Few people would choose deliberately to align themselves with literature’s most famous miser (“Bah,”said Scrooge, “Humbug.”) yet Australia’s belief that receiving bread in a restaurant is enshrined in the constitution is being challenged in our economically straightened, post-GFC times. As restaurateurs try to stop the bottom line sinking into the basement, more and more diners are being confronted with the character-defining question: Would you pay for bread?
It’s still a gutsy move for a restaurant to put a price on bread (or not - Noma caused a stir by not serving bread with its $485-a-head degustation during its Sydney visit). The latest to get a kicking is Sydney hotspot No. 1 Bent Street where, amidst an otherwise favourable review, The Australian critic John Lethlean praised the “outrageously good sourdough” then swiftly undercut it with this caveat: “All well and good, but we paid $4 per head for exactly half a thick slice of the stuff each, with nice butter. On that yield he must be grossing around $48 a loaf.”
In a word - ouch - but Bent Street chef and owner Mike McEnearney is unruffled by the accusation. “I’ve always charged for bread because I like to be transparent and upfront about what things cost,” he says. His point is fair: bread is never “free”. The cost is hidden in the fine print, factored into the price of entrees and mains: “You end up paying over the odds for other things.” (In the No. 1 Bent Street cash-for-carbohydrates scandal, the devil is in the detail: McEnearney says the waiters are instructed to tell diners that the outrageously good sourdough is $4, but they can have as much as they like: “You just have to ask.”)
The shibboleth against paying for bread arguably goes back to its ceremonial role in the dining experience. The peaceful notion of breaking bread wouldn’t be so convivial if it came with a price tag, says Melbourne chef Scott Pickett of Saint Crispin, Estelle Bistro and ESP, who plans to serve both baguette (free) and garlic bread (at a cost) at his forthcoming Queen Victoria Market deli. “I can understand why some people charge for it, though… it is a huge expense.”

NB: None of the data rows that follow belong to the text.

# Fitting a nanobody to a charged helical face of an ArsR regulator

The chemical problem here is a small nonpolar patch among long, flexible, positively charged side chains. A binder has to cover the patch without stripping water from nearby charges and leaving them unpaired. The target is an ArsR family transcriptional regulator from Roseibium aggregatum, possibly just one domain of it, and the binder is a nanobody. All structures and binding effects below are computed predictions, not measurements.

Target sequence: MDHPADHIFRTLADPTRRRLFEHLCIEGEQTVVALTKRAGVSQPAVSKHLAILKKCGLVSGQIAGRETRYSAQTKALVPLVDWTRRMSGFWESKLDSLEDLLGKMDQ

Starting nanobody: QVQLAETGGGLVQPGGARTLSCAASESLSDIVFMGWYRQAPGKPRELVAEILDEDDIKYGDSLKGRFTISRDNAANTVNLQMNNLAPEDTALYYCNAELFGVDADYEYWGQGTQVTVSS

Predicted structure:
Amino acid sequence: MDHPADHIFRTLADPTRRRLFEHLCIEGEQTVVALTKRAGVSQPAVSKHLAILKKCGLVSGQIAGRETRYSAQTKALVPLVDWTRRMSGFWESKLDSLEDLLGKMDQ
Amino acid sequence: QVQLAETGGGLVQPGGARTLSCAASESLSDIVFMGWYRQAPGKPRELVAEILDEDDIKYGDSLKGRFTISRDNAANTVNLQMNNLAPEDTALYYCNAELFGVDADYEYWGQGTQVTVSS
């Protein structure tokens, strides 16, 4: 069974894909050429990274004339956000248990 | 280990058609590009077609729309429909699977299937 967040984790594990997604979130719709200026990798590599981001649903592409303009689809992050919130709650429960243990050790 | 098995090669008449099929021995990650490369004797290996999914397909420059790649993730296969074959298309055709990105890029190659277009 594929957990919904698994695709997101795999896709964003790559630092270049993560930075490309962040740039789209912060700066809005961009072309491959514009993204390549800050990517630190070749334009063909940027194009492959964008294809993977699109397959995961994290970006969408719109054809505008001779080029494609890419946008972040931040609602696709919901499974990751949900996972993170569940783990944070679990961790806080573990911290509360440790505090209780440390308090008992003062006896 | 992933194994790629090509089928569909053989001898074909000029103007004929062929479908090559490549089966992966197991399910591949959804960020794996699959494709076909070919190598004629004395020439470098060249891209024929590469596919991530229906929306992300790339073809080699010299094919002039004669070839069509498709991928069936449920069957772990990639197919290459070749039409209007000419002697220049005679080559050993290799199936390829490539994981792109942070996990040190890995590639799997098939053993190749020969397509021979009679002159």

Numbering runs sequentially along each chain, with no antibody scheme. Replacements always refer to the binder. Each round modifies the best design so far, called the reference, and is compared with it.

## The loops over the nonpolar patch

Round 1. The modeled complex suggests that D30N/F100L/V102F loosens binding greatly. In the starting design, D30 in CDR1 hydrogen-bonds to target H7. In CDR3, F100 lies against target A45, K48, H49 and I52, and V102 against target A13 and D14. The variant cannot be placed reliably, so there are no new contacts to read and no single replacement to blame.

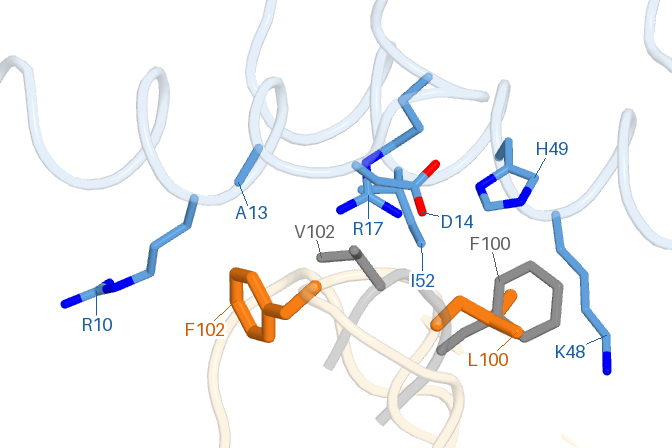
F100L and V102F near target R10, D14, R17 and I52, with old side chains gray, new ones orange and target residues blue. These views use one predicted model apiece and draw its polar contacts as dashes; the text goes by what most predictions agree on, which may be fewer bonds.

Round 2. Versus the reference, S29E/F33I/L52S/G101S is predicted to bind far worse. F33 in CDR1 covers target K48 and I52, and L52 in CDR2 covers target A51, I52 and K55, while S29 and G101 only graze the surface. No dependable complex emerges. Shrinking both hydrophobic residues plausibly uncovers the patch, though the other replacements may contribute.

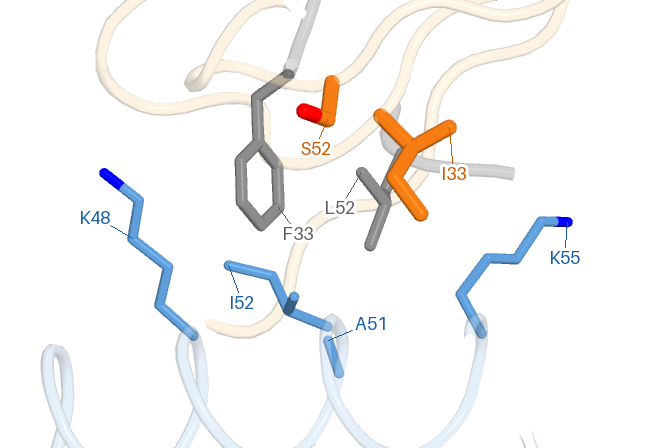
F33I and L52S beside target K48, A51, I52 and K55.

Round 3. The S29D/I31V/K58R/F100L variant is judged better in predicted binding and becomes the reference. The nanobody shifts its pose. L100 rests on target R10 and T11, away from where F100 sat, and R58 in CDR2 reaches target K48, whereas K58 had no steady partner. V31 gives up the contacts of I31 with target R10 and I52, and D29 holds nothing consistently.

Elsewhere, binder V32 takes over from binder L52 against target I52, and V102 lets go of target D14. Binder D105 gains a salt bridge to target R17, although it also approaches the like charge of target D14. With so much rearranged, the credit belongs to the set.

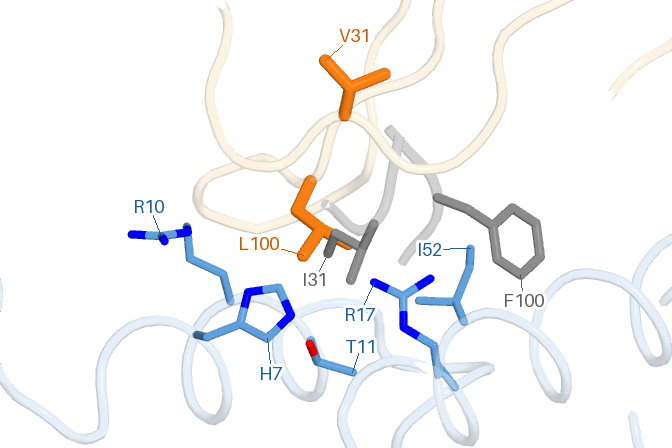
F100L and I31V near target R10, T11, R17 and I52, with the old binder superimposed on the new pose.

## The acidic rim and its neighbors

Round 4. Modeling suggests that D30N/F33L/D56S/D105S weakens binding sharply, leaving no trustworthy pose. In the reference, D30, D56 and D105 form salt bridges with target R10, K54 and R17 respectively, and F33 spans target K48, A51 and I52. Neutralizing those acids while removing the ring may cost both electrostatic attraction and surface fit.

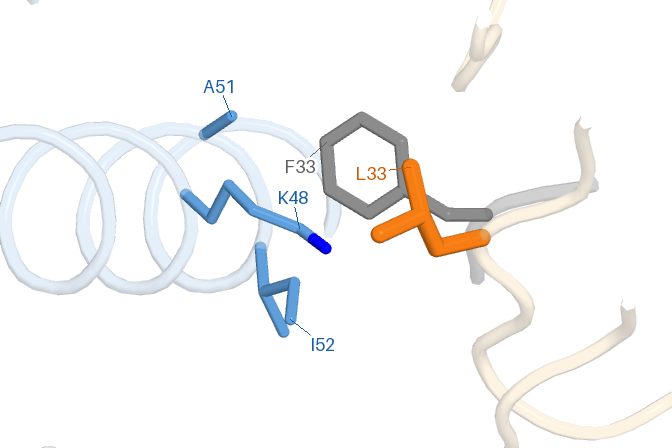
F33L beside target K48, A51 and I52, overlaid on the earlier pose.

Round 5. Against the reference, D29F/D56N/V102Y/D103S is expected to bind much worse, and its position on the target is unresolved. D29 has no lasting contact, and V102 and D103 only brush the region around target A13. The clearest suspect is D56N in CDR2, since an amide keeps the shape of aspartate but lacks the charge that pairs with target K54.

In the future we’ll be paying for bread more often, but we’ll be getting more for it... good bread comes at a cost.
Reading the tealeaves across the restaurant industry nationally, in the future we’ll be paying for bread more often, but we’ll be getting more for it. Paying for a slice of dehydrated Vienna loaf and foil-wrapped butter is an experience none will embrace, but good bread comes at a cost.
At Clare Valley restaurant Seed, the house baked ciabatta arrives with smoked ricotta from local Jersey cows and ashed olive (olives that have been dehydrated then powdered). It will cost you $2.50. Go the set menu, however, and it’s factored into the cost, which makes good sense for chef Guy Parkinson. “Every restaurant is different. If you’re offering more of a set menu or degustation, I really think that’s a situation where bread is tailored into the experience.”

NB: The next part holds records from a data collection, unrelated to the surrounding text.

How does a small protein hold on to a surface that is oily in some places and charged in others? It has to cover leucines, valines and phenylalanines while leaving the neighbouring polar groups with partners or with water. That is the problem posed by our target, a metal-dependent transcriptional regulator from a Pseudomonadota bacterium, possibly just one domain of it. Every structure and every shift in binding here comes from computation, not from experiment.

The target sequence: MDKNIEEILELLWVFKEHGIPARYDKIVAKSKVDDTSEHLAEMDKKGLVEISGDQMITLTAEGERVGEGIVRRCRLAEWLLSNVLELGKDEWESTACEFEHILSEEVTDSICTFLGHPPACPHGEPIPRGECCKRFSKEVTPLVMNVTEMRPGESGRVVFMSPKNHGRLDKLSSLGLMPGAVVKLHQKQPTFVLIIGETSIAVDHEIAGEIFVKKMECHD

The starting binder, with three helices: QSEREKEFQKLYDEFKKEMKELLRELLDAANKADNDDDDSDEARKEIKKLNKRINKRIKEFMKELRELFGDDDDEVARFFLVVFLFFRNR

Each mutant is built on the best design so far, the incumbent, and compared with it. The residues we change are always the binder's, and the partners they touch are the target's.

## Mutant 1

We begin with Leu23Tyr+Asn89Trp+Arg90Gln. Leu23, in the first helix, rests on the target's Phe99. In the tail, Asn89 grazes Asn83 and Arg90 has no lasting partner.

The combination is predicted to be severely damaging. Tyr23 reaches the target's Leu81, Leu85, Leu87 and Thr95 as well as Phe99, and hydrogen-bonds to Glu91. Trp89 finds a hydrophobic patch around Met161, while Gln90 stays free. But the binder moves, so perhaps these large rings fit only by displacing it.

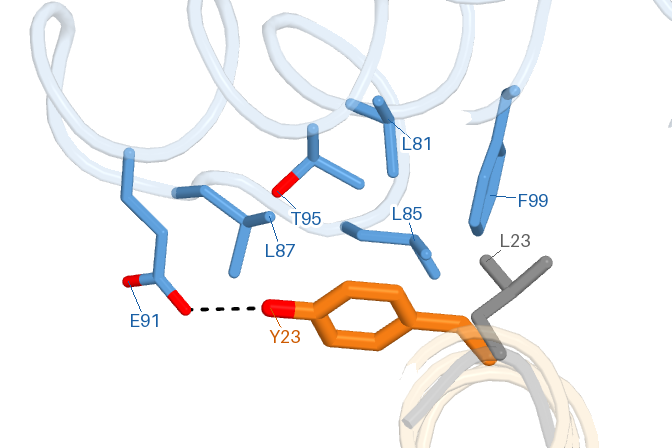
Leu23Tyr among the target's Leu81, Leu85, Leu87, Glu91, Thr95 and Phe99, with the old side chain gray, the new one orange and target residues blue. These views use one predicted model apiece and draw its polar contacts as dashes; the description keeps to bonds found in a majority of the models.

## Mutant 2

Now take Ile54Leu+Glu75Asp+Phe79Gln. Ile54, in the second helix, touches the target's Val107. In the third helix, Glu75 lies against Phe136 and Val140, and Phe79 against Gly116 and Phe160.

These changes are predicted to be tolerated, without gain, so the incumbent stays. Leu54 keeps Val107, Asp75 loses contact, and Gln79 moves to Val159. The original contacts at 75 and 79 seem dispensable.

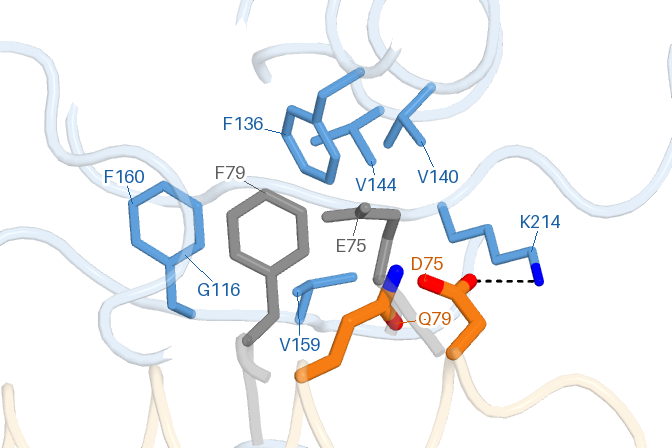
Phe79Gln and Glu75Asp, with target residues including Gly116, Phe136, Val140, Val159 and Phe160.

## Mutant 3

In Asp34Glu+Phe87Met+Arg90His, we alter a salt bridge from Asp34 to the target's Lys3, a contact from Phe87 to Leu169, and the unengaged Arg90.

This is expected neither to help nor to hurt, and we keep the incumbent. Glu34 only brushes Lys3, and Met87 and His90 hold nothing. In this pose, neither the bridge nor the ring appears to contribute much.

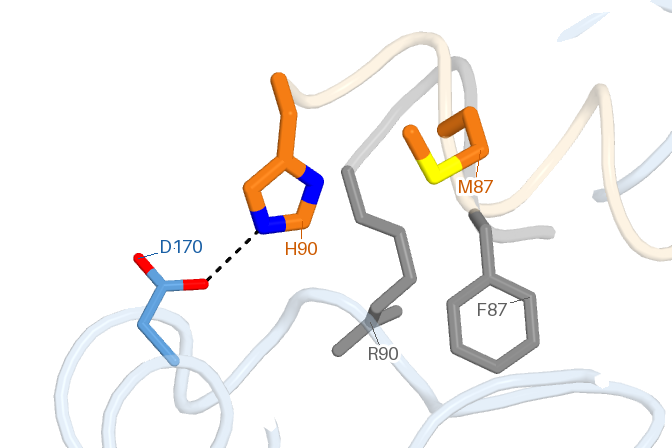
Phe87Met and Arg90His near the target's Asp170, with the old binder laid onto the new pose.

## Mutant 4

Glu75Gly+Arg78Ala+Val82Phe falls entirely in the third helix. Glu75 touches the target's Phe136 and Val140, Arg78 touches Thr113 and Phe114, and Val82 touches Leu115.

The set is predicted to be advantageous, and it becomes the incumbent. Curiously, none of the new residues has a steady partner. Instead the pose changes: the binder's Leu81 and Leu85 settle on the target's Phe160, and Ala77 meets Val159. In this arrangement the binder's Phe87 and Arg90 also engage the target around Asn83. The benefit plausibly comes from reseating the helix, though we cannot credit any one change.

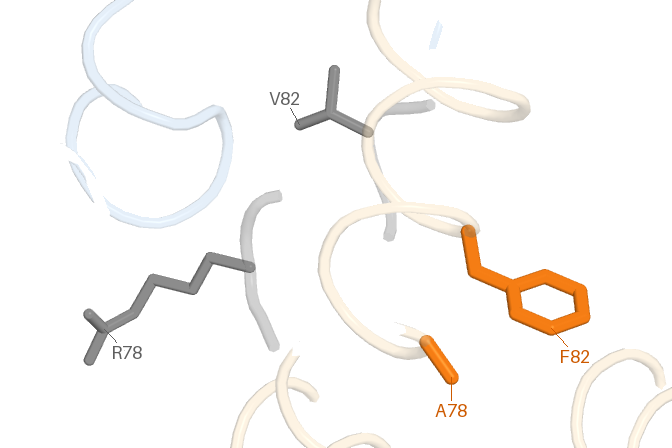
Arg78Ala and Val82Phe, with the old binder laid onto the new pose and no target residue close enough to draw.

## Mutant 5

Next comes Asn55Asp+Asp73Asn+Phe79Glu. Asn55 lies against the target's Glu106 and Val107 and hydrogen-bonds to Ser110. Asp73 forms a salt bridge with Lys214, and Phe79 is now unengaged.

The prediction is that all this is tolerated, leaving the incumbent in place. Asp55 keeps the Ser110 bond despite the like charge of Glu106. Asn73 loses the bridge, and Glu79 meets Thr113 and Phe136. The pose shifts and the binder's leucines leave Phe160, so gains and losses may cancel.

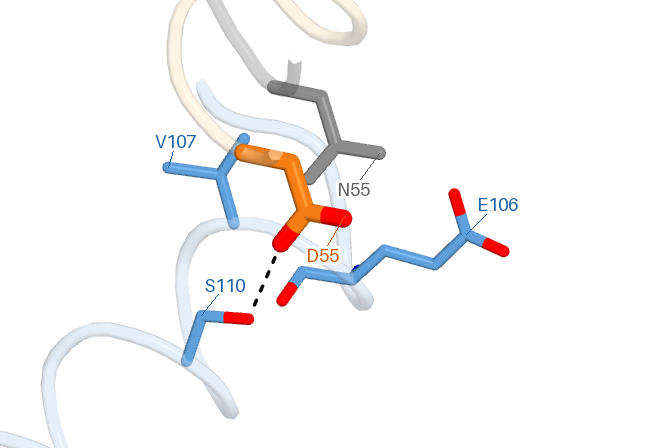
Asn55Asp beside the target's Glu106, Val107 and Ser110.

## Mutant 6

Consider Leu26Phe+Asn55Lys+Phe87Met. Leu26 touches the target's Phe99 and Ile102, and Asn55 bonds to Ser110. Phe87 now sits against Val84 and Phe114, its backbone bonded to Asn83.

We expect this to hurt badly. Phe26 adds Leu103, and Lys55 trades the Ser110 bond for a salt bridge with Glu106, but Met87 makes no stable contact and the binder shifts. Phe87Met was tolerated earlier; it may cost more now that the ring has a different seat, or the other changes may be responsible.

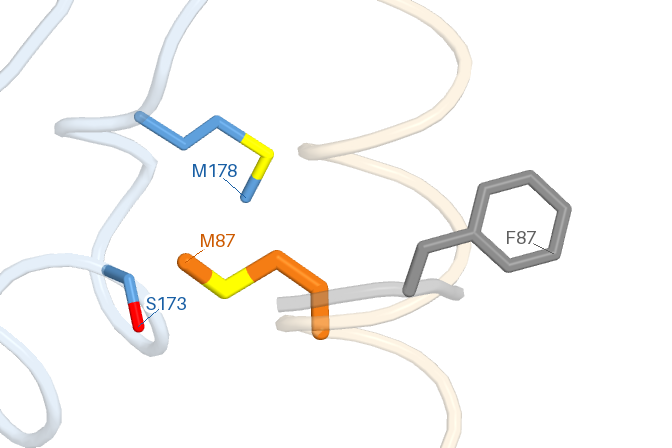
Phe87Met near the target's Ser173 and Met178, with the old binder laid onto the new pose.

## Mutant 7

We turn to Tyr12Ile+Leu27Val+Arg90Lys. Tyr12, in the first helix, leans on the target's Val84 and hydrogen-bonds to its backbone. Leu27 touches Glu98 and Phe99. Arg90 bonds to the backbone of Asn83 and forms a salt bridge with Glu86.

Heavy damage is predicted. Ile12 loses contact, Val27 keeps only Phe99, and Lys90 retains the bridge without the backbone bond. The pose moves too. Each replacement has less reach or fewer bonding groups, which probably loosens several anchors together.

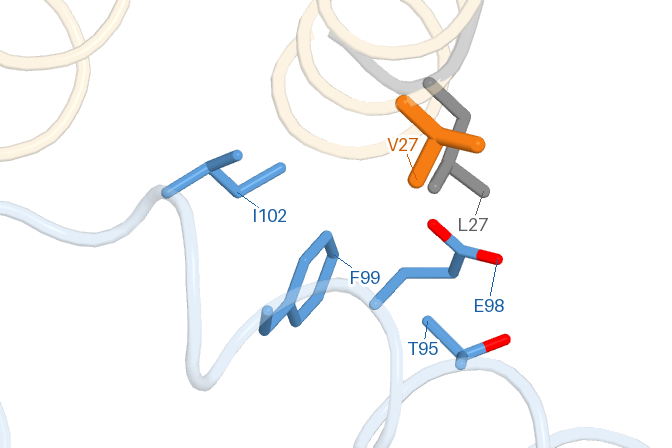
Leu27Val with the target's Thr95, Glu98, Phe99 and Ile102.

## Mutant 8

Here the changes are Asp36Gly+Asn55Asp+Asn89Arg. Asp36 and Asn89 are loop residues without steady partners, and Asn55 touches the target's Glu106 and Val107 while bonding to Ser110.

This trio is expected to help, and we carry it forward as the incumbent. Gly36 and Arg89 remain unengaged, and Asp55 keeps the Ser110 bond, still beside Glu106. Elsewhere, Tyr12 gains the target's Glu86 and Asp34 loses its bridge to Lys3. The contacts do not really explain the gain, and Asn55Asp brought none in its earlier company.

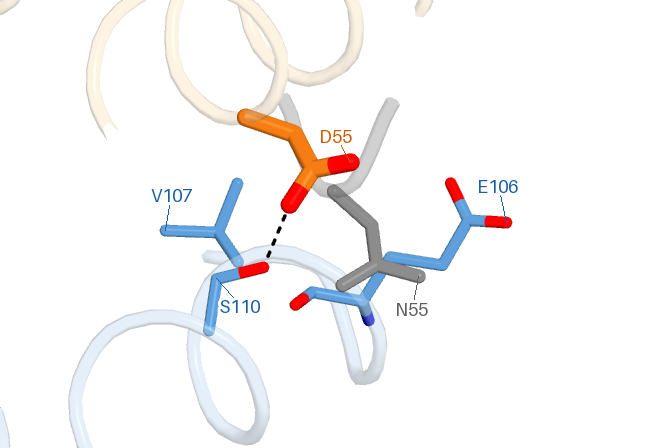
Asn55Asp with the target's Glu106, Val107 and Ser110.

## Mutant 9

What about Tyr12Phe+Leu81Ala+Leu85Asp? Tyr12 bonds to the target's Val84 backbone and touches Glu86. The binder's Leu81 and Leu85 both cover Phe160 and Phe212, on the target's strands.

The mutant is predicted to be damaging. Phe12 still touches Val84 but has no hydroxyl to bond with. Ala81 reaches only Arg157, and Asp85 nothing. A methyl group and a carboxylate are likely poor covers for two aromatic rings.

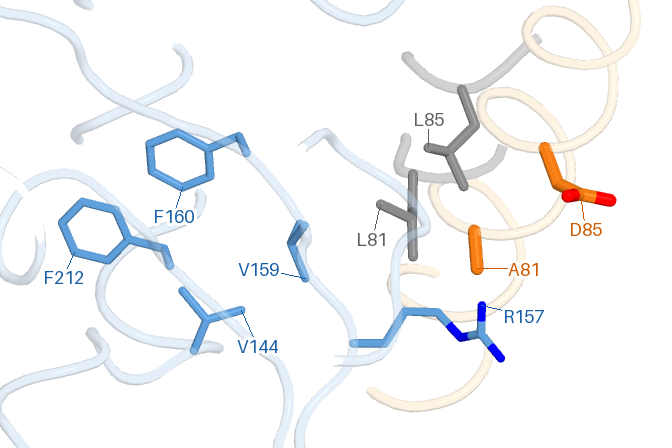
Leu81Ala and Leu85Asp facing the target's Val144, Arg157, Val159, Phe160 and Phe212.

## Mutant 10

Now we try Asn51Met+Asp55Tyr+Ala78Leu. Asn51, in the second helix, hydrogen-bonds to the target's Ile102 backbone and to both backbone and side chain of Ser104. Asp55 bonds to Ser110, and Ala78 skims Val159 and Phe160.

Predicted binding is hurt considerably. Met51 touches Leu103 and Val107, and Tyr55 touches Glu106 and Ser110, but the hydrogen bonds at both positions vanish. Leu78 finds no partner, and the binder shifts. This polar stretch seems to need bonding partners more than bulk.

For anyone who complains about the $2.50 impost, he has this rather salient point to make: “The bread is something we put a lot of effort into. It’s a two-day process, it’s baked just before service and we cold smoke local Jersey milk to go with it.” And then there’s this: “Ninety per cent of our customers go the set table experience so it’s not an issue. Running a restaurant is getting tougher across the board, and as a restaurateur this gives you the opportunity to build that into the cost. (For the other ten per cent) those few extra dollars makes a difference at the end of the week.”